Segment Start: The data

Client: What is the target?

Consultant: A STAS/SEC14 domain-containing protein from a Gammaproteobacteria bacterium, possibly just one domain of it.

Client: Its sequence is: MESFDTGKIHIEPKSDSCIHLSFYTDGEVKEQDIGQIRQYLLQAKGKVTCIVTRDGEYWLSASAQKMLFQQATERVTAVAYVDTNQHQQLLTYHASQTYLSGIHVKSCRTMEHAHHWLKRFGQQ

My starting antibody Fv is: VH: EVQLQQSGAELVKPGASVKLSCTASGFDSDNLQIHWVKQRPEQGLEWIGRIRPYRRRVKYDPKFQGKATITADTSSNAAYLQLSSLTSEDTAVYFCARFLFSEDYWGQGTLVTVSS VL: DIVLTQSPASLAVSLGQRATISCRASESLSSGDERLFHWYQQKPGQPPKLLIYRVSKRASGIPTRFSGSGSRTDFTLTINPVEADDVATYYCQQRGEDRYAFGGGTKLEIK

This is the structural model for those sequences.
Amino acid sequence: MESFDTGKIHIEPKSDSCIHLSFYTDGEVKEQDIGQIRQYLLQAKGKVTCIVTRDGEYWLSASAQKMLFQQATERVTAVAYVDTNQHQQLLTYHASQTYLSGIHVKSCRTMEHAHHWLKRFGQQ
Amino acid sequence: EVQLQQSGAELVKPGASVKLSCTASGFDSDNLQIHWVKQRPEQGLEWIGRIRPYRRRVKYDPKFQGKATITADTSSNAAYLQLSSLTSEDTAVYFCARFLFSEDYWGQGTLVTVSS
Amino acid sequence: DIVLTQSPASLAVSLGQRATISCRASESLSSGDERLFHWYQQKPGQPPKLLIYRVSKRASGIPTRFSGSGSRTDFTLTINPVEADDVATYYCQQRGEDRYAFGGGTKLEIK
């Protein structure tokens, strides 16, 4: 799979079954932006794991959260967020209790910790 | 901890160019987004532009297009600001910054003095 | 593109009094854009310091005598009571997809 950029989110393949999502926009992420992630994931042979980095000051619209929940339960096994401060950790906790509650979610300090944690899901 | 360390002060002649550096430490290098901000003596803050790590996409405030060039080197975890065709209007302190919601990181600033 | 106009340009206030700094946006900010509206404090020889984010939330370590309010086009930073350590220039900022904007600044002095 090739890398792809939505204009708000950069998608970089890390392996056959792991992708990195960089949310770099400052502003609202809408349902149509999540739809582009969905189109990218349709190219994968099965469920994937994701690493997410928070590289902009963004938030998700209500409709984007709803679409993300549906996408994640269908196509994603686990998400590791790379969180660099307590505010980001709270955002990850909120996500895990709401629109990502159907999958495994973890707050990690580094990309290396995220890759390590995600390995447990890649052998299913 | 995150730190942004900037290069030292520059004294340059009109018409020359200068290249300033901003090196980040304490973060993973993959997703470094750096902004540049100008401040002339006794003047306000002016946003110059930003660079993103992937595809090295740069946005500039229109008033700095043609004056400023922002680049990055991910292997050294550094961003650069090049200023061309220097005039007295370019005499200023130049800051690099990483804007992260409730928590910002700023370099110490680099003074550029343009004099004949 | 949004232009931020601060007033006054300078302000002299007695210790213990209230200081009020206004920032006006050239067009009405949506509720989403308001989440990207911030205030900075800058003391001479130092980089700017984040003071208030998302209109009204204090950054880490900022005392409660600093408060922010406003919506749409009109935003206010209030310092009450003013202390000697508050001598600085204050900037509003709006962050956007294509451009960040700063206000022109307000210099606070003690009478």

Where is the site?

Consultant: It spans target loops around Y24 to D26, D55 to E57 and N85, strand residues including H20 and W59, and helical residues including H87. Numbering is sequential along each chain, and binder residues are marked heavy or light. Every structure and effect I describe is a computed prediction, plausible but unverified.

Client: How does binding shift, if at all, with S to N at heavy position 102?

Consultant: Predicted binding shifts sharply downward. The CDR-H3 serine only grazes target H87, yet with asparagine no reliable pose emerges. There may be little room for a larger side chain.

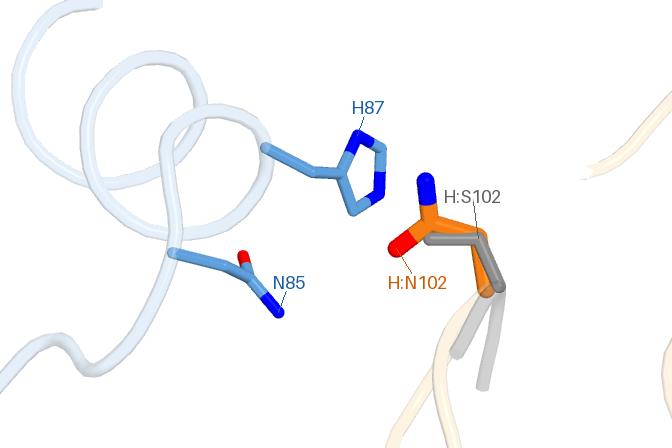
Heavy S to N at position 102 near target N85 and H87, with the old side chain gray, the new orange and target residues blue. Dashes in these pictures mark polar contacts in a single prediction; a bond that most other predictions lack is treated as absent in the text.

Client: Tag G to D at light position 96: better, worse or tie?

Segment End: The data

** Exercise instructions **
Pictures do not belong in the copy. Please reproduce the entries above exactly otherwise.

** Result below **
Client: What is the target?

Consultant: A STAS/SEC14 domain-containing protein from a Gammaproteobacteria bacterium, possibly just one domain of it.

Client: Its sequence is: MESFDTGKIHIEPKSDSCIHLSFYTDGEVKEQDIGQIRQYLLQAKGKVTCIVTRDGEYWLSASAQKMLFQQATERVTAVAYVDTNQHQQLLTYHASQTYLSGIHVKSCRTMEHAHHWLKRFGQQ

My starting antibody Fv is: VH: EVQLQQSGAELVKPGASVKLSCTASGFDSDNLQIHWVKQRPEQGLEWIGRIRPYRRRVKYDPKFQGKATITADTSSNAAYLQLSSLTSEDTAVYFCARFLFSEDYWGQGTLVTVSS VL: DIVLTQSPASLAVSLGQRATISCRASESLSSGDERLFHWYQQKPGQPPKLLIYRVSKRASGIPTRFSGSGSRTDFTLTINPVEADDVATYYCQQRGEDRYAFGGGTKLEIK

This is the structural model for those sequences.
Amino acid sequence: MESFDTGKIHIEPKSDSCIHLSFYTDGEVKEQDIGQIRQYLLQAKGKVTCIVTRDGEYWLSASAQKMLFQQATERVTAVAYVDTNQHQQLLTYHASQTYLSGIHVKSCRTMEHAHHWLKRFGQQ
Amino acid sequence: EVQLQQSGAELVKPGASVKLSCTASGFDSDNLQIHWVKQRPEQGLEWIGRIRPYRRRVKYDPKFQGKATITADTSSNAAYLQLSSLTSEDTAVYFCARFLFSEDYWGQGTLVTVSS
Amino acid sequence: DIVLTQSPASLAVSLGQRATISCRASESLSSGDERLFHWYQQKPGQPPKLLIYRVSKRASGIPTRFSGSGSRTDFTLTINPVEADDVATYYCQQRGEDRYAFGGGTKLEIK
């Protein structure tokens, strides 16, 4: 799979079954932006794991959260967020209790910790 | 901890160019987004532009297009600001910054003095 | 593109009094854009310091005598009571997809 950029989110393949999502926009992420992630994931042979980095000051619209929940339960096994401060950790906790509650979610300090944690899901 | 360390002060002649550096430490290098901000003596803050790590996409405030060039080197975890065709209007302190919601990181600033 | 106009340009206030700094946006900010509206404090020889984010939330370590309010086009930073350590220039900022904007600044002095 090739890398792809939505204009708000950069998608970089890390392996056959792991992708990195960089949310770099400052502003609202809408349902149509999540739809582009969905189109990218349709190219994968099965469920994937994701690493997410928070590289902009963004938030998700209500409709984007709803679409993300549906996408994640269908196509994603686990998400590791790379969180660099307590505010980001709270955002990850909120996500895990709401629109990502159907999958495994973890707050990690580094990309290396995220890759390590995600390995447990890649052998299913 | 995150730190942004900037290069030292520059004294340059009109018409020359200068290249300033901003090196980040304490973060993973993959997703470094750096902004540049100008401040002339006794003047306000002016946003110059930003660079993103992937595809090295740069946005500039229109008033700095043609004056400023922002680049990055991910292997050294550094961003650069090049200023061309220097005039007295370019005499200023130049800051690099990483804007992260409730928590910002700023370099110490680099003074550029343009004099004949 | 949004232009931020601060007033006054300078302000002299007695210790213990209230200081009020206004920032006006050239067009009405949506509720989403308001989440990207911030205030900075800058003391001479130092980089700017984040003071208030998302209109009204204090950054880490900022005392409660600093408060922010406003919506749409009109935003206010209030310092009450003013202390000697508050001598600085204050900037509003709006962050956007294509451009960040700063206000022109307000210099606070003690009478």

Where is the site?

Consultant: It spans target loops around Y24 to D26, D55 to E57 and N85, strand residues including H20 and W59, and helical residues including H87. Numbering is sequential along each chain, and binder residues are marked heavy or light. Every structure and effect I describe is a computed prediction, plausible but unverified.

Client: How does binding shift, if at all, with S to N at heavy position 102?

Consultant: Predicted binding shifts sharply downward. The CDR-H3 serine only grazes target H87, yet with asparagine no reliable pose emerges. There may be little room for a larger side chain.

Heavy S to N at position 102 near target N85 and H87, with the old side chain gray, the new orange and target residues blue. Dashes in these pictures mark polar contacts in a single prediction; a bond that most other predictions lack is treated as absent in the text.

Client: Tag G to D at light position 96: better, worse or tie?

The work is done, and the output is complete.